### Description of the task
Scan the entries below line by line and state how many lines contain the string "from", giving only the number.

### Information shown
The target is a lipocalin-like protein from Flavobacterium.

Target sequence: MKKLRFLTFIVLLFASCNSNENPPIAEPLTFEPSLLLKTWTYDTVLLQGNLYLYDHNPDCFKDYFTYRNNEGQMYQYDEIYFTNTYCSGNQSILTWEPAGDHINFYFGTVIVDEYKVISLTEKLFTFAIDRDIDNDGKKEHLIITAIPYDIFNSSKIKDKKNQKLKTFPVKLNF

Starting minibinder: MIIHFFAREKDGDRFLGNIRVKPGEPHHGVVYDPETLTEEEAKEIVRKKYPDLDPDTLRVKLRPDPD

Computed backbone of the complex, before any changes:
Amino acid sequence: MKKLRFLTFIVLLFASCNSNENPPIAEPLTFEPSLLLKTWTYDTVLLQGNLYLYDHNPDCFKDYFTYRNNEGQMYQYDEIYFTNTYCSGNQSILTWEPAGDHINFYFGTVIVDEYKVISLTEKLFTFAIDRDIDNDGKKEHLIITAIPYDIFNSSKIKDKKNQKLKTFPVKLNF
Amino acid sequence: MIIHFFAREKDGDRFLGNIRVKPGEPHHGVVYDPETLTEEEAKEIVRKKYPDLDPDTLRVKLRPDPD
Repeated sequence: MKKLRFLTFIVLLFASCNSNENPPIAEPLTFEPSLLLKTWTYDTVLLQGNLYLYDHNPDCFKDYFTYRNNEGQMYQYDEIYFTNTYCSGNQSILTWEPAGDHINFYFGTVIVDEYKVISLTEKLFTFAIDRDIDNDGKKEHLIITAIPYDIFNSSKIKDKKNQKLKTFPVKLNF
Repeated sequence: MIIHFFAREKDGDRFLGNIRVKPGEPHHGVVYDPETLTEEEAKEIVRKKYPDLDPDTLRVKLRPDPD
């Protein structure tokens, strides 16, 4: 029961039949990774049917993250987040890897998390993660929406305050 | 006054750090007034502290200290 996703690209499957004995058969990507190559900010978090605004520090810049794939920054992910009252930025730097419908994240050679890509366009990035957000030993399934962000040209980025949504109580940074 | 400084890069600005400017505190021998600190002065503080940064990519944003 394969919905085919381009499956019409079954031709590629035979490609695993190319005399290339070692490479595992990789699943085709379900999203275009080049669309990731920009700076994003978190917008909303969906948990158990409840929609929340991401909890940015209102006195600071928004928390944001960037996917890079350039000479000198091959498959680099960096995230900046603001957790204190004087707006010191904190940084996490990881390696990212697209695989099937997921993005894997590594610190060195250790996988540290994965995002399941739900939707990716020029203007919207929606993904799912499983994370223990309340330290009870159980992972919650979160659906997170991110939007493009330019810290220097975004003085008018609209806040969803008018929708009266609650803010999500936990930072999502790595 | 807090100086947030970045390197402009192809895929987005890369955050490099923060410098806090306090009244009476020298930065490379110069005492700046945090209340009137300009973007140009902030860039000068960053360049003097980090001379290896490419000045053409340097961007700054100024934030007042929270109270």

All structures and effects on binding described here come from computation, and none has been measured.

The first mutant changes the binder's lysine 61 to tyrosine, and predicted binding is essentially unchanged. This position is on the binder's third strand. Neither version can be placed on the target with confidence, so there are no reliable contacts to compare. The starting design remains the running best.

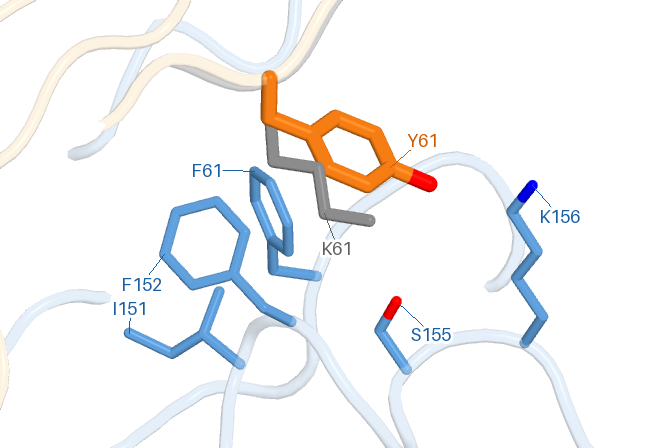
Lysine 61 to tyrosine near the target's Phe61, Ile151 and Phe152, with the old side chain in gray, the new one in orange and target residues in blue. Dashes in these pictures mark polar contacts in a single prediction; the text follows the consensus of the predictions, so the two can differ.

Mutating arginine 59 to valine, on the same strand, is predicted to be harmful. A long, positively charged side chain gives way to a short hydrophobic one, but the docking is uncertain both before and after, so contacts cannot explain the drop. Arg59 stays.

### Written reply
2